Надя взяла мои руки в свои. В ее прекрасных темных глазах отражался восторг. Случай снова улыбнулся нам. Она нашла невероятные документы.
Она прекрасно знала, кто был ее отцом. Знала о его годах, проведенных в Долмабахче. Она знала, как он познакомился с ее матерью, и все, что случилось потом. Но ее родители никогда не говорили ей, что пытались писать мемуары. Надя рассказывала мне, что ее мать Ламия умерла, когда ей было всего тринадцать лет. Именно тогда, когда она стала женщиной, ей так была нужна материнская помощь…

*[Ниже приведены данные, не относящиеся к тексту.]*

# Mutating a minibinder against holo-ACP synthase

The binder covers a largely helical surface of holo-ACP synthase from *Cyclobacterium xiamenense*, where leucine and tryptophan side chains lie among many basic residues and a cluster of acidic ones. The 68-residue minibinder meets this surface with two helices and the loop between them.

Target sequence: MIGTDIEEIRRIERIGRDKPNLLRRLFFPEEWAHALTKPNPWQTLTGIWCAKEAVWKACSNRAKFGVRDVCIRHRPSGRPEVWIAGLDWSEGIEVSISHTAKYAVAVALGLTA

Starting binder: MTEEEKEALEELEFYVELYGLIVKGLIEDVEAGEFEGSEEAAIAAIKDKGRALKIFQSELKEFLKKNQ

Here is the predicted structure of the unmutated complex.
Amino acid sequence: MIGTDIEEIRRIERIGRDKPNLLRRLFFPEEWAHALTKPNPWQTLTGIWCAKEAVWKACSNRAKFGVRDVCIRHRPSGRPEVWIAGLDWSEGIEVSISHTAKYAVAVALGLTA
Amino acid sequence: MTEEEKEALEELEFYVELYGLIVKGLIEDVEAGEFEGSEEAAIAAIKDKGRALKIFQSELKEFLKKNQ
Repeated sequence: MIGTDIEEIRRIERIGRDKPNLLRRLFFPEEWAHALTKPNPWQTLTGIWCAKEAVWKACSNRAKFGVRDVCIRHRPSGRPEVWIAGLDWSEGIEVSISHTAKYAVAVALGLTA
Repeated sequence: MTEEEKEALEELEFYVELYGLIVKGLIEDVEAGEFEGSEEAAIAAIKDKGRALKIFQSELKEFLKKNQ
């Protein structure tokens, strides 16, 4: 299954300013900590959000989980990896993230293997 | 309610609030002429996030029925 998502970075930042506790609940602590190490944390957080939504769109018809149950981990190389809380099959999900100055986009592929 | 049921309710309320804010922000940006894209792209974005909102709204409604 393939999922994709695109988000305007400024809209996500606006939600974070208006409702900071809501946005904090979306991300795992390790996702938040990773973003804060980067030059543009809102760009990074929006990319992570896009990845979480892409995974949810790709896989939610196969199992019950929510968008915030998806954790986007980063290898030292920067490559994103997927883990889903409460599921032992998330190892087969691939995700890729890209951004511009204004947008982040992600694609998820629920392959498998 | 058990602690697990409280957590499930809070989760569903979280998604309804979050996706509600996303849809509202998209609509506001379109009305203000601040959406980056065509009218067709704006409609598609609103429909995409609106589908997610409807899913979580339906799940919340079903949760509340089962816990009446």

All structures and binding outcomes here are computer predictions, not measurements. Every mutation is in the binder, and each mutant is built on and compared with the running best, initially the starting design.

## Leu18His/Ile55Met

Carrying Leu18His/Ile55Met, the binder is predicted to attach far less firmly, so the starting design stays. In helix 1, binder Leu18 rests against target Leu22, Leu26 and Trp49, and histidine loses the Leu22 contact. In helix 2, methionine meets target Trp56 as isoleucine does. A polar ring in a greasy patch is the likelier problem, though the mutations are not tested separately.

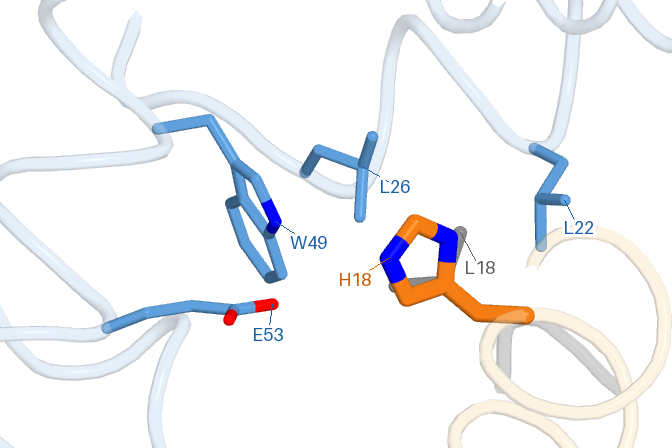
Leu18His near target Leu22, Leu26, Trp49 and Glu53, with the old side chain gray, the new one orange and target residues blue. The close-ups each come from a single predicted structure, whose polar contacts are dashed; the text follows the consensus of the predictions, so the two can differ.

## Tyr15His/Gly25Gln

Пока что было найдено несколько листков, спрятанных внутри одной из книг. Они были исписаны ее родителями. Создавалось впечатление, что они стремились к тому, чтобы после них остались письменные мемуары с рассказом о пережитых событиях и с рекомендациями, как можно было бы их избежать.
В мемуарах шла речь о падении султана, о том, как возбуждали ненависть, что получилось в итоге, обо всем этом аде. Там же писалось о любви молодых, о сочувствии, о щедрости. Это было всего лишь несколько листков, но их было достаточно, чтобы лучше понять ее родителей.
Надя была взволнована. Лейла с нежностью смотрела на нее, она понимала, какое значение придает ее мать этим листкам.
Потом Надя передала мне конверт. При этом она не сказала ни слова. Она и Лейла потихоньку вышли из помещения, оставив меня вместе с Халилом и Ламией. Вот они передо мной. Рукопись была явлением, близким к бессмертию, — благодаря ей сохранилась душа этих людей.
Стоял прекрасный, великолепный вечер. Был конец марта, снаружи доносилось пение дрозда. В волнении я вскрыл конверт и подошел к окну. Сидеть было выше моих сил. Наше древо росло, и тень от него покрывала нашу восточную землю.
Я достал листки. Это были черновики, написанные двумя людьми, — мужчиной и женщиной: Халилом и Ламией. Оба они умерли, но их дух оставался здесь.
Я начал читать. Халил-бей написал заголовок аккуратной арабской
Это произошло в те дни, когда в Константинополь пришла весна. Я был тогда почти подростком, но, несмотря на свои юные годы, уже почти десять лет жил при дворце. Я чувствовал, что происходит что-то необычное: вокруг было много беготни, перешептываний, даже вскрикиваний, что для Долма-бахче-Сарай было ненормально.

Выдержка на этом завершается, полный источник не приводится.